И он стал ее выстукивать, а затем, натянувши струны, провел смычком. Потом он расспросил о толщинах дек, о пружине и отложил скрипку в сторону.
— Да, — сказал он наконец, — случилось то, от чего я так предостерегал тебя. Ты с точностью повторил толщины скрипичных дек моего квартета, но при этом тебе попалась верхняя дека от одного квартета, а нижняя от другого. Кроме того, ты совершенно не согласовал их ни с высотой обечаек, ни с плотностью дерева. И получилось то, что всегда получается при рабском подражании: звук спешит вдогонку за скрипом смычка и сам по себе настолько тщедушен и нищ, что, право, не знаю, может ли назваться твоя работа музыкальным инструментом. Не сердись на меня, но я считаю нужным сказать тебе кое-что, к чему меня вынуждает честность. Еще в первой твоей скрипке я не заметил ни тени свободного дара, но не хотел говорить тебе об этом, боясь ошибки. Теперь говорю уверенно: хорошо бы тебе изменить ремесло; если хочешь, я помогу тебе в этом. Мастерство требует всегда большой работы над собой, для тебя же эта работа будет просто непосильно долга, и все же ты никогда не будешь творцом, а лишь невольником своего труда. Я не отрицаю, ты сможешь работать, и найдутся, наверно, люди, которых удовлетворят твои вымученные и заученные формы звучащих коробок. Я же никогда не смогу тебя считать своим учеником, как ни отрадно мастеру оставить продолжателя своих дум.
Хоть я и был готов к Луиджиевой враждебности, речь его глубоко уязвила и поразила, а мысль отказаться от дела, над которым я работал уже около трех с лишним лет, ужаснула меня. Я тут же стал умолять его не отказывать мне в поддержке; пусть я буду плохим мастером, пусть я никогда не достигну высоких ступеней, — я буду работать не покладая рук и хоть сумею приобрести в жизни кусок хлеба.

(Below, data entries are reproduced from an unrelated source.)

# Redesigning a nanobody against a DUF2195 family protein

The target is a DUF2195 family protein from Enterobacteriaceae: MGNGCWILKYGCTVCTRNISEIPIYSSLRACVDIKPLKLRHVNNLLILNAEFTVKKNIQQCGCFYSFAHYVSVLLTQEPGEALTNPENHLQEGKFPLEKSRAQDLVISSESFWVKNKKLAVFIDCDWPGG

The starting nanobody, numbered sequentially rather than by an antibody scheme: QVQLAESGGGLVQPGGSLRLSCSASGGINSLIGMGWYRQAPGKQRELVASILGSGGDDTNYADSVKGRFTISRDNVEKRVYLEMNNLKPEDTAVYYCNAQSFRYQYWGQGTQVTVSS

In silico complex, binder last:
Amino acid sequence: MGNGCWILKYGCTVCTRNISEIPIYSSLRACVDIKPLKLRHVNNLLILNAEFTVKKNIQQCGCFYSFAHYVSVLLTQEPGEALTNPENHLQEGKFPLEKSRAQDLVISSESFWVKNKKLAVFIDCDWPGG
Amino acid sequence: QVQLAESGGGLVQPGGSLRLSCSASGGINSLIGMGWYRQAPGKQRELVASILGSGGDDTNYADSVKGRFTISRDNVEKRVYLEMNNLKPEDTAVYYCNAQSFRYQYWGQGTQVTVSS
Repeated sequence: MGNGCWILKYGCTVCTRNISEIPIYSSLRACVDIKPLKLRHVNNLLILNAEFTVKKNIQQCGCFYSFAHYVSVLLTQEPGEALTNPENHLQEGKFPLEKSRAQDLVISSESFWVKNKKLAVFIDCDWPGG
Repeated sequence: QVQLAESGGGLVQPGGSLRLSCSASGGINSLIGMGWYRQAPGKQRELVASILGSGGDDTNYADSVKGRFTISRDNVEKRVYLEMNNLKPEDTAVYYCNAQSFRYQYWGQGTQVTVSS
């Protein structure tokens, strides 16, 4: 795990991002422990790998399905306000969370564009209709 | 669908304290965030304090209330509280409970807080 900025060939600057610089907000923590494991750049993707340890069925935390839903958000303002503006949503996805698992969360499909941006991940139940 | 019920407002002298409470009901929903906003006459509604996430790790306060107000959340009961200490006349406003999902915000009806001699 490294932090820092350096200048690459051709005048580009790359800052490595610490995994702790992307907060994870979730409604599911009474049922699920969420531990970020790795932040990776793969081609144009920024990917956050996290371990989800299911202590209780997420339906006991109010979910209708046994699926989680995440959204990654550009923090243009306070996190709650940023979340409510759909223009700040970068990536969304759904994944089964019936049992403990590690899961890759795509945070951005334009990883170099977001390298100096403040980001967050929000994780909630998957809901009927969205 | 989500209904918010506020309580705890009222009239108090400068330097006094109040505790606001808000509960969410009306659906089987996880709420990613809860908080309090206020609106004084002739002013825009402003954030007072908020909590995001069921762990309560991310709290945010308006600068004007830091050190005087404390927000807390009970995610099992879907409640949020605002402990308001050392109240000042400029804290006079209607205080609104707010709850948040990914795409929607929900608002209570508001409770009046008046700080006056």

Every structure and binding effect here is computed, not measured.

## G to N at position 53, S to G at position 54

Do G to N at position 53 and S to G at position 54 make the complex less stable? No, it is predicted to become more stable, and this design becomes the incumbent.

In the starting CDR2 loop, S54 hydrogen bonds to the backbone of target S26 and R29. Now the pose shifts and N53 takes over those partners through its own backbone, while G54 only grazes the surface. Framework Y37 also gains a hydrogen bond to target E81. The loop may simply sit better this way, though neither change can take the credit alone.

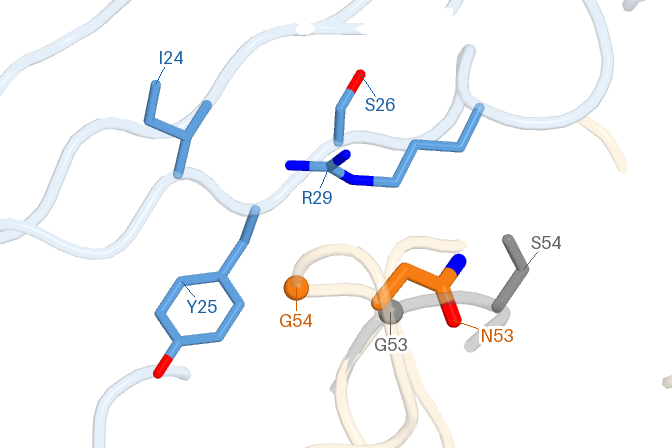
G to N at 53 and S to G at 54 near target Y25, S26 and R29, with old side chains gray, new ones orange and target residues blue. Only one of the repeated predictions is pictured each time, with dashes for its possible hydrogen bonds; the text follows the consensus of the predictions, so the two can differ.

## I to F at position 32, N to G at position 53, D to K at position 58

— Я не гоню тебя, — сказал он мне на это. — Но я лишь предупреждаю о том, что по чести считаю нужным. И до тех пор, пока я тебе не разрешу, ты не должен кому-либо показывать свою работу.
Я понял, что выиграл время, и не настаивал на большем. Уже на многое открылись мои глаза, уже давно я дал себе отчет в причинах моей злосчастной судьбы. Мне стало ясно, что тщеславие, толкнувшее некогда Луиджи на то, чтобы взять себе ученика, скоро уступило место зависти и ревнивому чувству, которое подсказывало ему беречь про себя приемы мастерства. Он чувствовал себя одиноким среди других мастеров, людей благочестивых и богобоязненных, и, очевидно, думал когда-то, что найдет во мне податливого исполнителя всех своих тайных и злостных целей, и, прикрываясь речами о помощи сироте, он старался привить мне безбожное и греховное отношение к искусству. Потом он увидел, что, как ни был я незрел, но меня не удастся сбить с христианского пути и залучить в свой лагерь. Он понял это скоро и возненавидел меня, а я по простоте душевной не замечал этого и все еще верил в его искренность и правдивость, тогда как он делал все, чтобы не дать мне овладеть ремеслом. Теперь он уже не скрывал своего намерения освободиться от меня, и его останавливала, очевидно, только боязнь осуждения людей, которые поняли бы это как его неумение обучить подмастерье. Целей его я все еще не понимал, но уже ясно чувствовал в запутанности его речей, в недосказанных мыслях, в грубой простоте, которой он любил иной раз щеголять, скрывая истинное свое лицо, в странном значке на этикетке, во всем его отношении к жизни, как далеки и чужды эти цели верующему человеку, как близки они ереси и даже более того — к тайному учению, к службе нечистому.